| Extracted material |

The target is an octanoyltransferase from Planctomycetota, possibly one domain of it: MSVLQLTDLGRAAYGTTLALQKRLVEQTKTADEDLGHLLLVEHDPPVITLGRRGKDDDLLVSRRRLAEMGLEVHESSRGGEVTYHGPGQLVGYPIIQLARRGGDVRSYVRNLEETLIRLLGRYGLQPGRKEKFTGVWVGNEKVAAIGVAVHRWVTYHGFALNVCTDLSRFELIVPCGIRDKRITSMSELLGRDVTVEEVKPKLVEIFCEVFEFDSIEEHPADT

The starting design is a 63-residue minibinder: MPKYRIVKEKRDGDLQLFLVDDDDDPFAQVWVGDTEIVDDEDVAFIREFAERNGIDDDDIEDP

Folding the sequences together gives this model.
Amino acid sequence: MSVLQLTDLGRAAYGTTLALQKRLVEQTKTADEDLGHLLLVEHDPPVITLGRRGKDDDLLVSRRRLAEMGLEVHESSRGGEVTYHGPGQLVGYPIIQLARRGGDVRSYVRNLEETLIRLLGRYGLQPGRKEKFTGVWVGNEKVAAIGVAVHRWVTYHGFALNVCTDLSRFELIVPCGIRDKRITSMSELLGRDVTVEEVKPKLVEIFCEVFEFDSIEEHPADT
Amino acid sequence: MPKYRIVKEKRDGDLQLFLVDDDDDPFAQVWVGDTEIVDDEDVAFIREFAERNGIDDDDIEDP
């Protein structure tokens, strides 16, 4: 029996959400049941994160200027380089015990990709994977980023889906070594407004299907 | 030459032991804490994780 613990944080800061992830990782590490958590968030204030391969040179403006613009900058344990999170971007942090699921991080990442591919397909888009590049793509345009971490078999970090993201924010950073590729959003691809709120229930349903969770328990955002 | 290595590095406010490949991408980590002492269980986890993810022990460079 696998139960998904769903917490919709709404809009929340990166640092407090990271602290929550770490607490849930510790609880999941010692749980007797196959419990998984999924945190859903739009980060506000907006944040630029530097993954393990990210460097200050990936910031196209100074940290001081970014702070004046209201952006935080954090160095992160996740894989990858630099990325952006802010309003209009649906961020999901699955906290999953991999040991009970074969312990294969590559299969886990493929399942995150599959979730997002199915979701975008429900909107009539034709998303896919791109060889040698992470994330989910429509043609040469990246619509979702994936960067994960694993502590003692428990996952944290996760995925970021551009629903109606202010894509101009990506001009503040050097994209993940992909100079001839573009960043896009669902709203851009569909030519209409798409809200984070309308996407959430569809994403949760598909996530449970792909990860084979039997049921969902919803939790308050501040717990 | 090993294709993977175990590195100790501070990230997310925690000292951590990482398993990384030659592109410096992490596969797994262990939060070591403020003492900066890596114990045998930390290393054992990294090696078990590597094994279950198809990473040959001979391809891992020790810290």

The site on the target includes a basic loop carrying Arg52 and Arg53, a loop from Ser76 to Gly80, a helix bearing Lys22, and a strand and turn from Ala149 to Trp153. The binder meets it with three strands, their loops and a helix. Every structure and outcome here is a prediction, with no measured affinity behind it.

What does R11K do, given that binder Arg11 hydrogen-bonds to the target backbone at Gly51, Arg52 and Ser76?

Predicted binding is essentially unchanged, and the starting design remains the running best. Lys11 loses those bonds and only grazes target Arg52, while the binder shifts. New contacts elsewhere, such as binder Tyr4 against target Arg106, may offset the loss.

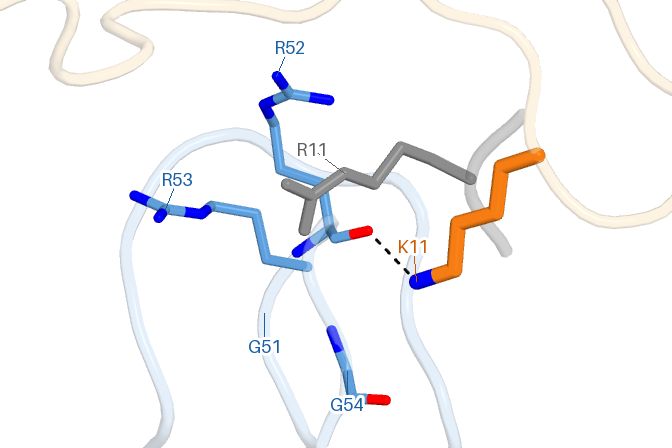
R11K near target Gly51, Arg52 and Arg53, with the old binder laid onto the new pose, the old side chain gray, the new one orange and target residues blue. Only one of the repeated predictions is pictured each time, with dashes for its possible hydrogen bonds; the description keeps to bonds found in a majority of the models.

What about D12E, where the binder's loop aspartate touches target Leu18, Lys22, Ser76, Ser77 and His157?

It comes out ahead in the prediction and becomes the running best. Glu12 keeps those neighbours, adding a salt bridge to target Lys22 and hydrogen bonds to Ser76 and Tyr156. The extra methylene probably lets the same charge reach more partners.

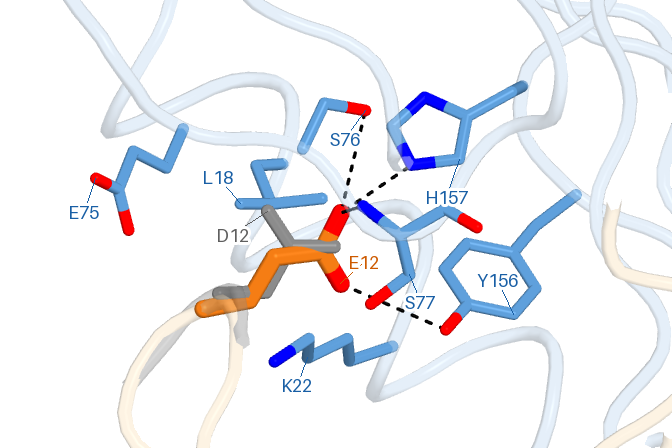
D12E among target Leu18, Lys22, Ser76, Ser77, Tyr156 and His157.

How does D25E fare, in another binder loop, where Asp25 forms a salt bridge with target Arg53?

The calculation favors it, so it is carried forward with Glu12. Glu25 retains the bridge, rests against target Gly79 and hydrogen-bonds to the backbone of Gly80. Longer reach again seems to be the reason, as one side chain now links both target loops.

| Work order |
The lines to copy are those above that contain the string "bridge".

| Solution below |
It comes out ahead in the prediction and becomes the running best. Glu12 keeps those neighbours, adding a salt bridge to target Lys22 and hydrogen bonds to Ser76 and Tyr156. The extra methylene probably lets the same charge reach more partners.
How does D25E fare, in another binder loop, where Asp25 forms a salt bridge with target Arg53?
The calculation favors it, so it is carried forward with Glu12. Glu25 retains the bridge, rests against target Gly79 and hydrogen-bonds to the backbone of Gly80. Longer reach again seems to be the reason, as one side chain now links both target loops.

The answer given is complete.